Утрату матери как взрослой подруги психологи называют вторичной потерей. Она незаметна в момент отделения, но со временем даст о себе знать. 20-летние дочери часто представляют вторичные потери – никто не поможет им организовать свадьбу, не даст совет о воспитании ребенка, у детей не будет бабушки. Они предвидят долгосрочные последствия смерти матери. Конечно, девушки идеализируют своих матерей. Мама, которая перевязывала ободранную коленку восьмилетней девочке, необязательно утешит 18-летнюю дочь после расставания с парнем и не ослабит боль при родах 26-летней. Но в эти моменты мы нуждаемся именно в такой маме.
Смогла бы моя мама, ушедшая с работы в возрасте 25 лет, чтобы воспитывать меня, дать мне совет по работе, в котором я нуждалась в свои 20? Смогла бы она, выйдя замуж девственницей, поддержать меня, когда в 18 лет я боялась возможной беременности? Испугалась бы она моих сексуальных стандартов, которые отличались от ее принципов? Когда я пытаюсь составить более зрелую версию моей матери, которая учила меня пользоваться тампонами и спокойно говорила о способах контрацепции, я всегда захожу в тупик. Я не могу представить свою маму 60-летней. В моих мыслях ей всегда будет 42 года, а я как ее дочь никогда не перейду черту 17 лет.

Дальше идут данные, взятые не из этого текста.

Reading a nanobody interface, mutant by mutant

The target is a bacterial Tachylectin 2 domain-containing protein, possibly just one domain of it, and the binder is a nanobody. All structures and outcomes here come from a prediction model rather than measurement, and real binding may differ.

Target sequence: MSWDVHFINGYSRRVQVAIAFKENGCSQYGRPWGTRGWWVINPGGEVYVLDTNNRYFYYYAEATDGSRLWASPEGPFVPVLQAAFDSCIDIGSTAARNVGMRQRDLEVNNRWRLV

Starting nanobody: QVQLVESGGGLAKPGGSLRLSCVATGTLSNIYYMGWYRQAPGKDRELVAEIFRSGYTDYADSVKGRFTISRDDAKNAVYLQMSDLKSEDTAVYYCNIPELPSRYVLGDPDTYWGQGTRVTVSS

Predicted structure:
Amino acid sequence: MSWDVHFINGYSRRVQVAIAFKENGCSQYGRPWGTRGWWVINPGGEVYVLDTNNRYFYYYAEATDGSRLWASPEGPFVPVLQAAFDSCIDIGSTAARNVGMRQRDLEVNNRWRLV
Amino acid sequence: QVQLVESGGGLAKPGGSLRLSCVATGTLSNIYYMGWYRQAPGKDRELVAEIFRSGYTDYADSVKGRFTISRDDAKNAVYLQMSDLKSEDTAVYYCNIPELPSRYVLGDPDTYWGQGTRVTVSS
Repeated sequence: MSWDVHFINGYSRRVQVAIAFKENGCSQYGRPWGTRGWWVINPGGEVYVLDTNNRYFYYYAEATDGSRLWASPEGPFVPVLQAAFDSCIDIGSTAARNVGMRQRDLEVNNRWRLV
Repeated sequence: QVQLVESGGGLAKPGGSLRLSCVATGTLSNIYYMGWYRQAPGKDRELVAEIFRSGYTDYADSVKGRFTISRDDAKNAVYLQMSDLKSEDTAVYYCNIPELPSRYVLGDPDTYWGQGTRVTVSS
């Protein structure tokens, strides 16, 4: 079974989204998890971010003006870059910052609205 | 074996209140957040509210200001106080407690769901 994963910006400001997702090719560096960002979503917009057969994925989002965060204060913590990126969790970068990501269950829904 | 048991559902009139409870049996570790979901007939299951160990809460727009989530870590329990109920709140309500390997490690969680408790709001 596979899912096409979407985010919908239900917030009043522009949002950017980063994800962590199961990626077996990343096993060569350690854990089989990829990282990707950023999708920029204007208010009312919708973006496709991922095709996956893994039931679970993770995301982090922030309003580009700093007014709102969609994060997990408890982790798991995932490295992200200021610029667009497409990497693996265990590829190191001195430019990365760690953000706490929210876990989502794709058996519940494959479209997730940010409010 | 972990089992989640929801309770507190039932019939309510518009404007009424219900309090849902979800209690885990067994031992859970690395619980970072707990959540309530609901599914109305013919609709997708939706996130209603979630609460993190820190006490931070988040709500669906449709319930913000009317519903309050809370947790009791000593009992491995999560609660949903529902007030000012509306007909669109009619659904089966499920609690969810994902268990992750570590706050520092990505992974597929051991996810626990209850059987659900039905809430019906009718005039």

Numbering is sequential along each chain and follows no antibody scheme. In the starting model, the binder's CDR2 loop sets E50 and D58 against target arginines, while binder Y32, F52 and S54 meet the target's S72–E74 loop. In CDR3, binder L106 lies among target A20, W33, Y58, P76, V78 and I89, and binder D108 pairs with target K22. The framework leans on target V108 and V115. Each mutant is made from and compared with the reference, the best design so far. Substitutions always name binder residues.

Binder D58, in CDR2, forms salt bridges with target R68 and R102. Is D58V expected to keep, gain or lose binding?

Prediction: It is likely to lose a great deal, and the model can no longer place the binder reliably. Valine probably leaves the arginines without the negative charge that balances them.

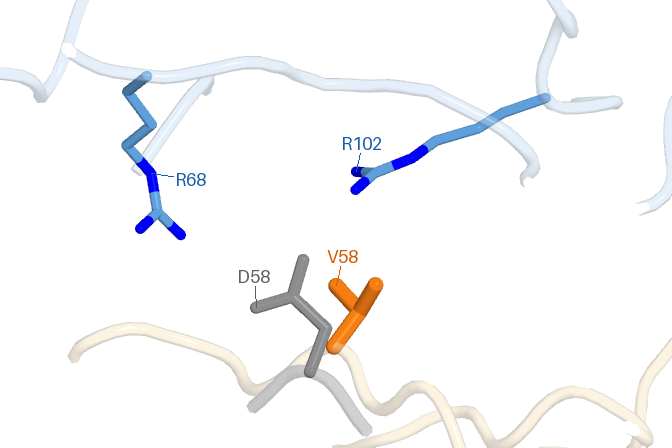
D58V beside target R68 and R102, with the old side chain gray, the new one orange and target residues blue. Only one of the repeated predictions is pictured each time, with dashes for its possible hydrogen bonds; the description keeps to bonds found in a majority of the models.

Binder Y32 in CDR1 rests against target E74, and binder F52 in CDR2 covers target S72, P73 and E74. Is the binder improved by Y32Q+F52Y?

Есть в этом своя печальная красота – в том, что моя мама навсегда останется молодой. Я никогда не увижу, как она стареет, и мне не придется переживать о ней в старости. Но это значит, что скоро я переживу свою мать. Я ощущала это уже в 20 лет. Хотя мы взрослеем по-разному, у нас с мамой было одинаковое подростковое время. Мы любили своих родителей, но не всегда разделяли их точку зрения, окончили школу, поступили в университет и влюбились. Но мама вышла замуж в 21 год, а я решила заняться собой, поступила в магистратуру и отложила свадьбу и материнство до 30 лет. Это решение твердо отделило мой взрослый опыт от ее опыта.
Что ж, в этом нет ничего необычного. Многие мои подруги, чьи матери по-прежнему живы, скажут то же самое. Дочери часто оставляют матерей позади. Это факт. Но многие из моих достижений вызывали горький осадок, потому что моя мама когда-то надеялась достичь того же, но ей не хватило времени. Я побывала в десятке стран. Я поздравляла брата на его свадьбе. Я увидела первый день нового века. Через два года мне исполнится 43.